||how to grow vegetables indoors in winter When you think of organic gardening, do you just see it as something that takes a long time to grow without pesticides? If so, then you have a very narrow view of the subject. Organic gardening is so much more than that and it can be personalized so that it works for you. Read on to find out how.
Plant your own seeds to guarantee organic produce. Sowing your own vegetable seeds gives you the comfort and assurance that your produce has been grown organically from seed to table. Choose plants that are easy to germinate such as broccoli, cabbage, basil and tomatoes. Find out the best time of the year to sprout your chosen produce.
Before planting any perennials, you have to make the ground ready. Use a spade to dig up some soil, flip the soil over, and finally, sprinkle around 3-4 inches of wood chips on the soil. Allow the newly turned soil to sit for two weeks, then plant your perennials.
While Mother Nature will eventually do the work needed to create compost from a backyard pile, even if it is not actively tended, you can give her a helping hand by adding compost starter to the mix. Compost starters, available from the garden centers, add microorganisms to the soil that help speed up the decay process.

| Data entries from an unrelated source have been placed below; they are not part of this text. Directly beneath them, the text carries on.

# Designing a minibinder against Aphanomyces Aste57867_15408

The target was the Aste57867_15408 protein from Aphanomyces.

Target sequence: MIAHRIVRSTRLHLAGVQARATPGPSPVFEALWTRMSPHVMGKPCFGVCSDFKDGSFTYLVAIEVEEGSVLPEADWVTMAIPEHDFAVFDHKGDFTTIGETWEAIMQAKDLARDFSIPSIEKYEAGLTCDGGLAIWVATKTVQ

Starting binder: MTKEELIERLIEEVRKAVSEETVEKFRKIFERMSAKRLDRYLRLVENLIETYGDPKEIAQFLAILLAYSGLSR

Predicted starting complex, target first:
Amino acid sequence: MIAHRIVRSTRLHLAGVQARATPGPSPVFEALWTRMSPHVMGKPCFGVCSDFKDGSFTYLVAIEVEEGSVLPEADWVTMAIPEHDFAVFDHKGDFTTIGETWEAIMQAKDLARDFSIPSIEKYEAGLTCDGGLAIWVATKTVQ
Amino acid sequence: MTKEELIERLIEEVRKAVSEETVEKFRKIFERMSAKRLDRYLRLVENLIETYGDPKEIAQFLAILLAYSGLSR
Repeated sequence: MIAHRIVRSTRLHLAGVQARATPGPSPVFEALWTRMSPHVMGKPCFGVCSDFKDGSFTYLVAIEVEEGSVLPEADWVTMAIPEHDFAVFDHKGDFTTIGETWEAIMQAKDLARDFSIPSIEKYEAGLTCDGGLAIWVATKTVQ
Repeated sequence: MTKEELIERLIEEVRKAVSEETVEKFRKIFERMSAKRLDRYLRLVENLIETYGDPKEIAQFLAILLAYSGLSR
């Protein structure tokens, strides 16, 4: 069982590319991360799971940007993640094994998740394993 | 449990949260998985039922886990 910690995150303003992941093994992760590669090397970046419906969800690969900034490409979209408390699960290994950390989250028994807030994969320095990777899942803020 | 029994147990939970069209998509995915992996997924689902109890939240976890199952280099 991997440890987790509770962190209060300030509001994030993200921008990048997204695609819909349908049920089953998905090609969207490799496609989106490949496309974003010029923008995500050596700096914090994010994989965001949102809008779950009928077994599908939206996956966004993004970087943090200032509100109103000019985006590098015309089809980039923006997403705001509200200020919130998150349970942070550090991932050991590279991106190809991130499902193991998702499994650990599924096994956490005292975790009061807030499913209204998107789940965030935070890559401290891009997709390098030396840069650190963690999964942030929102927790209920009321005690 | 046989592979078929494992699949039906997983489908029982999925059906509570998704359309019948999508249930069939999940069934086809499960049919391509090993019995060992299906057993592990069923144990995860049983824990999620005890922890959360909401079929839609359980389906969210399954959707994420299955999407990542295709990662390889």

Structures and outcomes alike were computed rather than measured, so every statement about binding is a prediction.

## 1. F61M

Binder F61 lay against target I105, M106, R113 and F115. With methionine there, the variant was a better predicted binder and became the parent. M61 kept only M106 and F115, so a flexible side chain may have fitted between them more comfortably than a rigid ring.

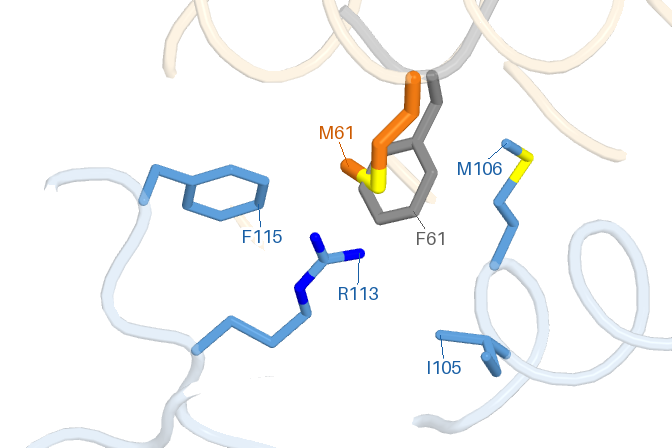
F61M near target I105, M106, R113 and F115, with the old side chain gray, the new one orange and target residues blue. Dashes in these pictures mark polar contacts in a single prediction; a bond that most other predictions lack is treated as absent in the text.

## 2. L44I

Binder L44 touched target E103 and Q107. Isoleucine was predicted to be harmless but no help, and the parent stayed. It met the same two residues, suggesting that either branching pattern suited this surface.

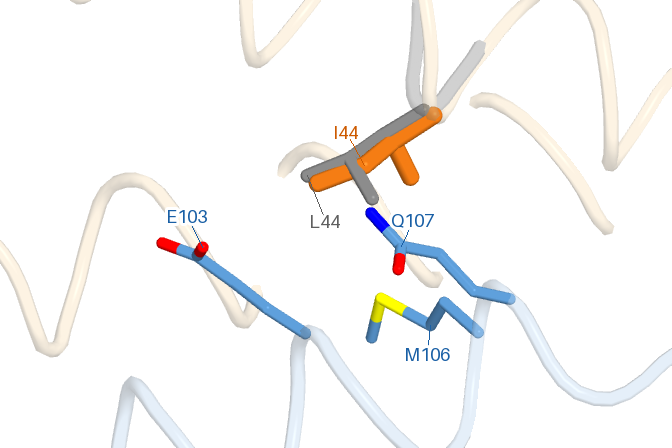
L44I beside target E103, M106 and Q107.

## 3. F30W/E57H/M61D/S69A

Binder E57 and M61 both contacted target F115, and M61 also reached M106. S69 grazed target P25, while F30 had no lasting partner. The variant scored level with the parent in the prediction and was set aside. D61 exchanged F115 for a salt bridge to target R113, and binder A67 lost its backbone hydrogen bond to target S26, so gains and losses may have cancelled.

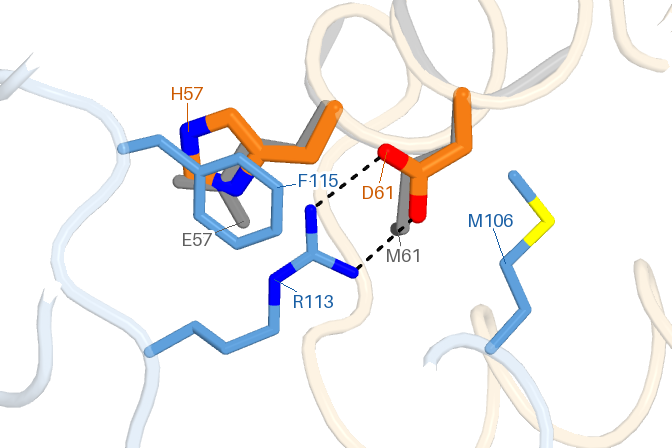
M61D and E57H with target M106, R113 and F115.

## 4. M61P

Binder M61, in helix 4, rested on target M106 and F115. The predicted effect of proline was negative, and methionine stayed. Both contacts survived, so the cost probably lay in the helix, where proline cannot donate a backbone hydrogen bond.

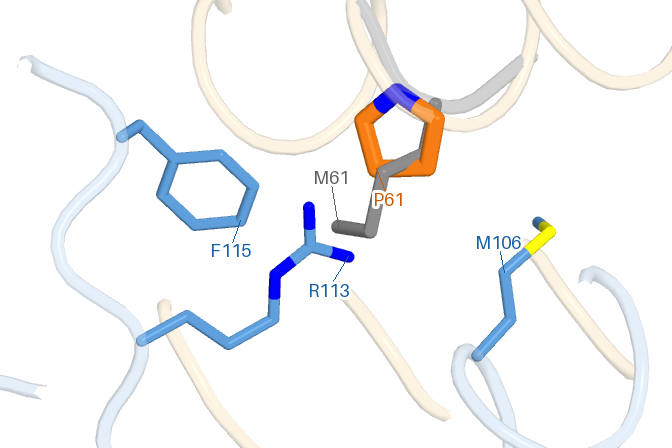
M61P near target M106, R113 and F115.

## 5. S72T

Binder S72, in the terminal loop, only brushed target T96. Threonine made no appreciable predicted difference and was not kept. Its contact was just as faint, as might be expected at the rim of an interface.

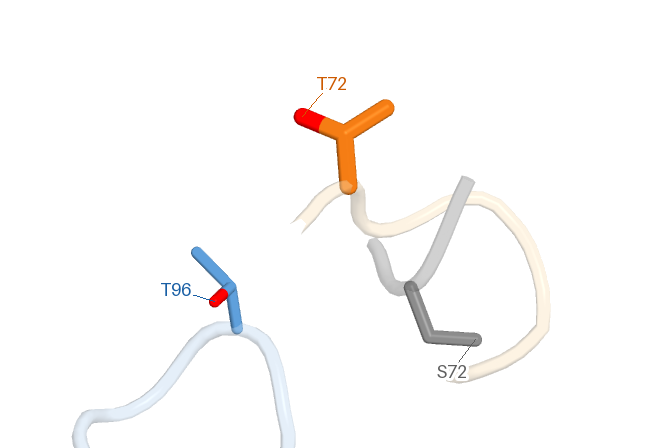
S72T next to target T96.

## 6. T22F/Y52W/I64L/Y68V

Plant synergistically. To naturally repel pests, plant marigolds near nematode-sensitive crops like tomatoes and potatoes. To improve growth, plant legumes near plants that can benefit from the nitrogen they produce. Intersperse pungent plants like herbs and onions, whose scent can repel bugs and animals, with other unscented vegetables.
Not as bad as you thought, correct? Like any other subject, the green world of organic gardening is vast and has a wealth of information available on it. Sometimes you just need a hint as to where to start with it so that you can "jump right in." Now you have the information needed to feel confident to start your organic garden.